**What the exercise asks:** Throughout the listing below, copy each line containing "polar".

**Given data:**

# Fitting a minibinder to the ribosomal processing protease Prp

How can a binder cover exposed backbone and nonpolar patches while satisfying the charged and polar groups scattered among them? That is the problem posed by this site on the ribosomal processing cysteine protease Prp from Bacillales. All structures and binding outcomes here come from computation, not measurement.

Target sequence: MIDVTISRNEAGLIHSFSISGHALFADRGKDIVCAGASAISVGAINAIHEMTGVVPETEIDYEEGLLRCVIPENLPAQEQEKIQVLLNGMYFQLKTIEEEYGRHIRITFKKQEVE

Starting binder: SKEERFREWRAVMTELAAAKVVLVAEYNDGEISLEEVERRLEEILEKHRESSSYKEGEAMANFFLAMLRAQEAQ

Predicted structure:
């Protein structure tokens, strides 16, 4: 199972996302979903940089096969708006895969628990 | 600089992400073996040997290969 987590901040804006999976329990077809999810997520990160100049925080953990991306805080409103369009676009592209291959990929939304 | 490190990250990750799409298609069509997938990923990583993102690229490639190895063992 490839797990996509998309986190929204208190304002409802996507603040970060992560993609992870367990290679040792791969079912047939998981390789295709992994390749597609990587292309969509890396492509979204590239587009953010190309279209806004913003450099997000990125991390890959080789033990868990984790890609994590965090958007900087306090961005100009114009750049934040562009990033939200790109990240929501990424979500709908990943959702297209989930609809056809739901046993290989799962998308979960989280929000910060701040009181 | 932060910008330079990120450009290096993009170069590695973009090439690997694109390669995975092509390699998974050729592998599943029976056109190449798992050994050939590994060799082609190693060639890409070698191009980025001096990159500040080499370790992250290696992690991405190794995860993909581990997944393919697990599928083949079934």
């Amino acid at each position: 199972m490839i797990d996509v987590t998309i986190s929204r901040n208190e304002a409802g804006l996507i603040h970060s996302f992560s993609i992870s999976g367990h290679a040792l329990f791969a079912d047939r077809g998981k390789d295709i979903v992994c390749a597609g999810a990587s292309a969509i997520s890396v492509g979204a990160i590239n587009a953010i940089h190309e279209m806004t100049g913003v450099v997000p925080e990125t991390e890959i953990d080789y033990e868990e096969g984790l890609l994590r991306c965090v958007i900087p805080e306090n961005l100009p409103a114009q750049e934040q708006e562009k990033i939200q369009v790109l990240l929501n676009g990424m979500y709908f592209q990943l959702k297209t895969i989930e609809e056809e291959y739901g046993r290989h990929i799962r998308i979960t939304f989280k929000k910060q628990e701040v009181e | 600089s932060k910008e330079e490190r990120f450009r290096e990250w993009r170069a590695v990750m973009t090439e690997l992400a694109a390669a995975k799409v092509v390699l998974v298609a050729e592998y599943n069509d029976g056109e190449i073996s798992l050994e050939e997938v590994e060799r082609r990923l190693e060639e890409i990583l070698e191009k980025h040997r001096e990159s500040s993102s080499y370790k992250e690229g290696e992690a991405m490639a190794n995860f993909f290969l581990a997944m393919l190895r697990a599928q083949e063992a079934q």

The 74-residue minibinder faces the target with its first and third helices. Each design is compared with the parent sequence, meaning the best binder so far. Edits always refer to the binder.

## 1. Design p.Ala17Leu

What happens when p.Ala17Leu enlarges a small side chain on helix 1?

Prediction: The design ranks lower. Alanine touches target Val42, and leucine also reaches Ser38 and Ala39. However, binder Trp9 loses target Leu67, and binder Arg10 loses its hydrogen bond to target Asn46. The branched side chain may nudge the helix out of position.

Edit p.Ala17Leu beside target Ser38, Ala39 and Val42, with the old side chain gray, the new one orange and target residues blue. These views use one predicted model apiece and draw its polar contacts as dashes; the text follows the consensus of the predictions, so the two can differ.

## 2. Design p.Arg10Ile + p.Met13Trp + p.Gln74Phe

**Answer to this problem:**
How can a binder cover exposed backbone and nonpolar patches while satisfying the charged and polar groups scattered among them? That is the problem posed by this site on the ribosomal processing cysteine protease Prp from Bacillales. All structures and binding outcomes here come from computation, not measurement.
Edit p.Ala17Leu beside target Ser38, Ala39 and Val42, with the old side chain gray, the new one orange and target residues blue. These views use one predicted model apiece and draw its polar contacts as dashes; the text follows the consensus of the predictions, so the two can differ.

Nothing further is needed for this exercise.